Resistin has been suggested to be involved in the development of diabetes and
insulin resistance. We recently reported that
resistin is expressed in diabetic hearts and promotes
cardiac hypertrophy; however, the mechanisms underlying this process are currently unknown. Therefore, we wanted to elucidate the mechanisms associated with
resistin-induced
cardiac hypertrophy and myocardial
insulin resistance. Overexpression of
resistin using adenoviral vector in neonatal rat ventricular myocytes was associated with inhibition of
AMP-activated protein kinase (AMPK) activity, activation of
tuberous sclerosis complex 2/
mammalian target of rapamycin (mTOR) pathway, and increased cell size, [(3)H]
leucine incorporation (i.e.
protein synthesis) and
mRNA expression of the hypertrophic marker genes,
atrial natriuretic factor,
brain natriuretic peptide, and β-
myosin heavy chain.
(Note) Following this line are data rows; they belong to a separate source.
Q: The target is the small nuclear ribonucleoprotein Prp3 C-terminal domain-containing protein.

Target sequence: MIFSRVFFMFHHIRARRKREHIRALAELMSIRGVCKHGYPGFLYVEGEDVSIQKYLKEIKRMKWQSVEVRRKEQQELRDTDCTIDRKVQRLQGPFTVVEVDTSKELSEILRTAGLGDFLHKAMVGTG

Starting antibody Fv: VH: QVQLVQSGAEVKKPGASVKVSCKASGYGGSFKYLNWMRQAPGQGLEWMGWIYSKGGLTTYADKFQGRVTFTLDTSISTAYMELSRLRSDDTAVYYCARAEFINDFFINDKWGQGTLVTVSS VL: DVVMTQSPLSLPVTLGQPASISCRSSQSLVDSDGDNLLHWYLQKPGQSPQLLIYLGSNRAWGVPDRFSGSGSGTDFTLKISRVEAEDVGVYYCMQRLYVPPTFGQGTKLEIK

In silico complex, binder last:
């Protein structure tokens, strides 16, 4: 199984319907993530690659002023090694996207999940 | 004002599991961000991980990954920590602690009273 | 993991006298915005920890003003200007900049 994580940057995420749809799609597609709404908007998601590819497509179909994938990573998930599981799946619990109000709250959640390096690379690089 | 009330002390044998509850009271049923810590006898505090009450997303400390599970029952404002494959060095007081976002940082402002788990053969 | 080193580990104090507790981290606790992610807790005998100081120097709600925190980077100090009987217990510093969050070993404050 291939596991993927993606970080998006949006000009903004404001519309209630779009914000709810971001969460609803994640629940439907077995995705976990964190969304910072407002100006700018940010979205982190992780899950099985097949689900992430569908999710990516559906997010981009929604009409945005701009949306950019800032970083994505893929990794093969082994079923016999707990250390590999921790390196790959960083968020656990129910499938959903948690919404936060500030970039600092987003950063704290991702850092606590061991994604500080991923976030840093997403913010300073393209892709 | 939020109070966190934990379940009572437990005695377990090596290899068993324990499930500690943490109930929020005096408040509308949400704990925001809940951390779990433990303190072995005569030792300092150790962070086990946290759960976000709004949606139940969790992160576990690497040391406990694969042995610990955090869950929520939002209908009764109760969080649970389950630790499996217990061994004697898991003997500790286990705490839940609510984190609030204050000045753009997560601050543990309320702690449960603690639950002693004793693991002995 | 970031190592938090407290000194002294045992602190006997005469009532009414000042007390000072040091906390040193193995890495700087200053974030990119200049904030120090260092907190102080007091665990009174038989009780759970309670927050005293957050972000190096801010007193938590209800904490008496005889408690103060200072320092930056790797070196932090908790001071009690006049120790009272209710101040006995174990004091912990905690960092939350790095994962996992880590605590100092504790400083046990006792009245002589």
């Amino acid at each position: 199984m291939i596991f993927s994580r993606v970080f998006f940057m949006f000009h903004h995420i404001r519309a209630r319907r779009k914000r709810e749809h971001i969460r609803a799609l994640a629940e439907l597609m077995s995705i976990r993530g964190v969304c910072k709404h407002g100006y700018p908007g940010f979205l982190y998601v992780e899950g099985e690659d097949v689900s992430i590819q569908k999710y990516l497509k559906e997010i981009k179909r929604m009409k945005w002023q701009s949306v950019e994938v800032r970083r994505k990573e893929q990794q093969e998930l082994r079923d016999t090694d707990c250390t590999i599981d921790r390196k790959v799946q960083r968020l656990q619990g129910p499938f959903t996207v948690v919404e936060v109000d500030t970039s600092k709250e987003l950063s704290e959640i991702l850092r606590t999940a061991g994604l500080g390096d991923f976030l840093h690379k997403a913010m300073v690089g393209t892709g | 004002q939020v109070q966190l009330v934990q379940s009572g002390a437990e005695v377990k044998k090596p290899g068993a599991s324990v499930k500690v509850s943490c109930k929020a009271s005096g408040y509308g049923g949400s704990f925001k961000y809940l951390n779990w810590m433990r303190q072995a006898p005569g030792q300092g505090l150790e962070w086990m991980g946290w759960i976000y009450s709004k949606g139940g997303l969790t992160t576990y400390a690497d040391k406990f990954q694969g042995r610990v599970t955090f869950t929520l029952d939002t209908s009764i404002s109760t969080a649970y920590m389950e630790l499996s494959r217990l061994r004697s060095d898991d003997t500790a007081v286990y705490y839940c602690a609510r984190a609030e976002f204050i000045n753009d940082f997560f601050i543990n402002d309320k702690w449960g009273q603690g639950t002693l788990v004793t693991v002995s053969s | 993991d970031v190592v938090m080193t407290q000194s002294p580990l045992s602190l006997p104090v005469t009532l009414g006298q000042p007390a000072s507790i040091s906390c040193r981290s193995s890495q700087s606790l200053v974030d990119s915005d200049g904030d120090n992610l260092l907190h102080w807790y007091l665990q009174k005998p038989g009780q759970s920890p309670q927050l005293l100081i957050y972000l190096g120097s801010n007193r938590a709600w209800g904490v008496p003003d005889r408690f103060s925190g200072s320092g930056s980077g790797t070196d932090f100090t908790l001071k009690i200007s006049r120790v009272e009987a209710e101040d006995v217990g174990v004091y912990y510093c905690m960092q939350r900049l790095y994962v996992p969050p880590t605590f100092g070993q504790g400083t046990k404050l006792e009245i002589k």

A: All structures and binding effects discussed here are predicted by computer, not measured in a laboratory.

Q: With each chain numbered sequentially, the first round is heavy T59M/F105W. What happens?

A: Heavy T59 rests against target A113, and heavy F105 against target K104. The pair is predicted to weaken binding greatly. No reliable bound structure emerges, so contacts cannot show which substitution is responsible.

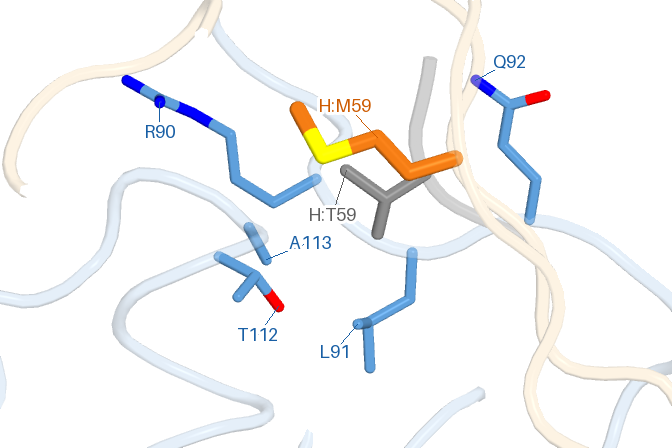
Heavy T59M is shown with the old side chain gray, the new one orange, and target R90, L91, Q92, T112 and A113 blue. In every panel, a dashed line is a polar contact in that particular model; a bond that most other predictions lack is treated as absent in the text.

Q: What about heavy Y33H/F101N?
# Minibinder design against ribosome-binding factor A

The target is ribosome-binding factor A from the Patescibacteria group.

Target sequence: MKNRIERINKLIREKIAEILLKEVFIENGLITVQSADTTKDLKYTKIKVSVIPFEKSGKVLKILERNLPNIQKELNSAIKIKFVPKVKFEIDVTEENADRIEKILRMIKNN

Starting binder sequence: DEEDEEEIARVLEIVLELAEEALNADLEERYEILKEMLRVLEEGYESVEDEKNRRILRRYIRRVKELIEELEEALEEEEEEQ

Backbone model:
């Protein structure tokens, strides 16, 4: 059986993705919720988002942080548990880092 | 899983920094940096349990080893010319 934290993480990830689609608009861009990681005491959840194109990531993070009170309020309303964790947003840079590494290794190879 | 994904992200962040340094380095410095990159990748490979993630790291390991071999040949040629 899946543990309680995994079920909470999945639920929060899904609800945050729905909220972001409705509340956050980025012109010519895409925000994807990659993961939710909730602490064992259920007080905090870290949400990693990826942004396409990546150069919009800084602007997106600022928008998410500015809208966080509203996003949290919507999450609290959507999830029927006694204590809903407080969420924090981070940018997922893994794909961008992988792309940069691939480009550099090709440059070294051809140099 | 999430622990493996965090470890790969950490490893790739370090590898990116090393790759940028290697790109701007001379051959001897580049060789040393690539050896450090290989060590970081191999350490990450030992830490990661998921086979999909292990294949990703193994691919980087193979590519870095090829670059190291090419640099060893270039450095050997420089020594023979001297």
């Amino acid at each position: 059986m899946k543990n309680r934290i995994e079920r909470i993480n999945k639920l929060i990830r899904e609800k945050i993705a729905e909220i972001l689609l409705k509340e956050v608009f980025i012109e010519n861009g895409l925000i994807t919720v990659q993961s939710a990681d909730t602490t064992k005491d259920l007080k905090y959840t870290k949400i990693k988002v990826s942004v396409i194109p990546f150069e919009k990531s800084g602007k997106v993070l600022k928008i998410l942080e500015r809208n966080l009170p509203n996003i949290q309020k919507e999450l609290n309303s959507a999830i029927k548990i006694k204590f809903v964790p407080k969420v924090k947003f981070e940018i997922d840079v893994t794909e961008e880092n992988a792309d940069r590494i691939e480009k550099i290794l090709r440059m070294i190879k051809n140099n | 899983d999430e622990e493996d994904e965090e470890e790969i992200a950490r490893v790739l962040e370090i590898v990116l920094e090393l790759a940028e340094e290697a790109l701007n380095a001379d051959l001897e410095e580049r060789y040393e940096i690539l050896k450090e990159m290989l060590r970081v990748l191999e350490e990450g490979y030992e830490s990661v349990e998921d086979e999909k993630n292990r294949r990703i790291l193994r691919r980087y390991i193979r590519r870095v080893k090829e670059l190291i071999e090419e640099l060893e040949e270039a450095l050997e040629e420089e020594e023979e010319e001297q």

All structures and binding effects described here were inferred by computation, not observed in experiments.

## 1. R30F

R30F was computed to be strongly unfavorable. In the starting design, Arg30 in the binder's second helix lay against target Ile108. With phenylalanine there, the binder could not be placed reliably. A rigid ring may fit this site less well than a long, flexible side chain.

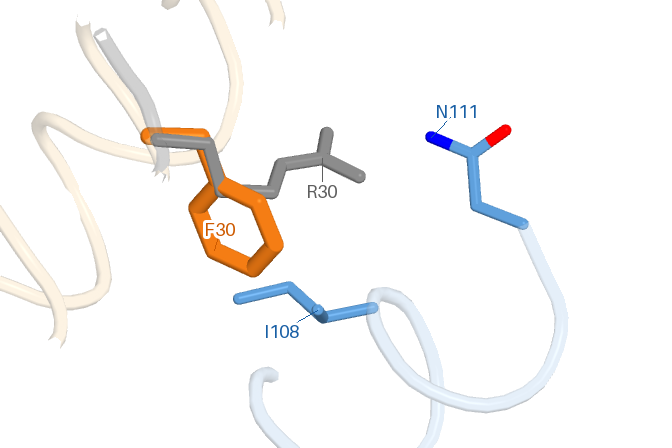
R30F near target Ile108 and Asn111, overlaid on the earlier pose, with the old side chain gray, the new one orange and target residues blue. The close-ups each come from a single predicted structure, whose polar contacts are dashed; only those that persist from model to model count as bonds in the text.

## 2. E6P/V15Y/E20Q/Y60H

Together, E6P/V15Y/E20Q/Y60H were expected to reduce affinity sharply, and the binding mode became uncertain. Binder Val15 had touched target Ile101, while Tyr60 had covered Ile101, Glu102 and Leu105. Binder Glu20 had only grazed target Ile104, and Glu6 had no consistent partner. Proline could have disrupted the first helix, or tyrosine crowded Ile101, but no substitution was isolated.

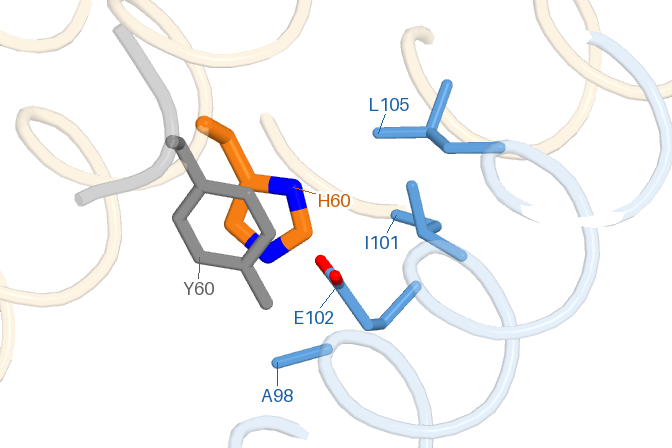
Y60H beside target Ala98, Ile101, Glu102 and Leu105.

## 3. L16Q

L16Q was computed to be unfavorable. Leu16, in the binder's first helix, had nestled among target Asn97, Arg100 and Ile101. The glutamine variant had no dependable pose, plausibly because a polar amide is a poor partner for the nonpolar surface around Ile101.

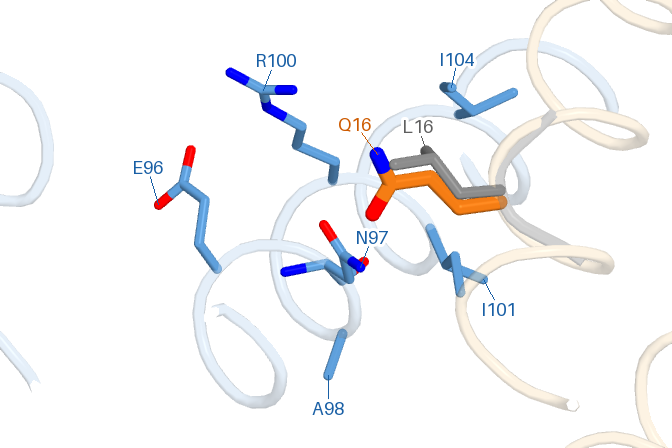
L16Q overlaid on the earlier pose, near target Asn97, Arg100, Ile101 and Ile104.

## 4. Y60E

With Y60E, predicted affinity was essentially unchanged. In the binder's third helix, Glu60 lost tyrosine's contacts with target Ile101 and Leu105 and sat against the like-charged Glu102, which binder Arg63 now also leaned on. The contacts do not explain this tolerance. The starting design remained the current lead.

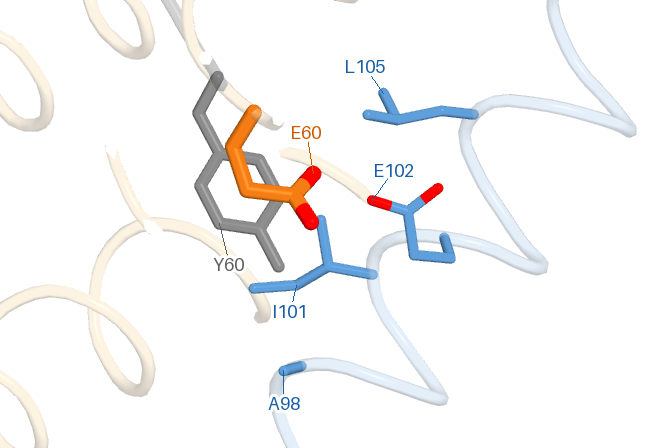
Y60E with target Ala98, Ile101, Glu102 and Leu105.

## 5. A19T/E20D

Activation of AMPK with 5-aminoimidazole-4-carbozamide-1-β-D-ribifuranoside or inhibition of mTOR with
rapamycin or mTOR
siRNA attenuated these
resistin-induced changes. Furthermore,
resistin increased
serine phosphorylation of
insulin receptor substrate (IRS1) through the activation of the
apoptosis signal-regulating kinase 1/
c-Jun N-terminal Kinase (JNK) pathway, a module known to stimulate
insulin resistance. Inhibition of JNK (with JNK inhibitor
SP600125 or using dominant-negative JNK) reduced
serine 307 phosphorylation of IRS1.
Resistin also stimulated the activation of p70(S6K), a downstream
kinase target of mTOR, and increased phosphorylation of the IRS1
serine 636/639 residues, whereas treatment with
rapamycin reduced the phosphorylation of these residues. Interestingly, these in vitro signaling pathways were also operative in vivo in ventricular tissues from adult rat hearts overexpressing
resistin. These data demonstrate that
resistin induces
cardiac hypertrophy and myocardial
insulin resistance, possibly via the AMPK/mTOR/p70(S6K) and
apoptosis signal-regulating kinase 1/JNK/IRS1 pathways.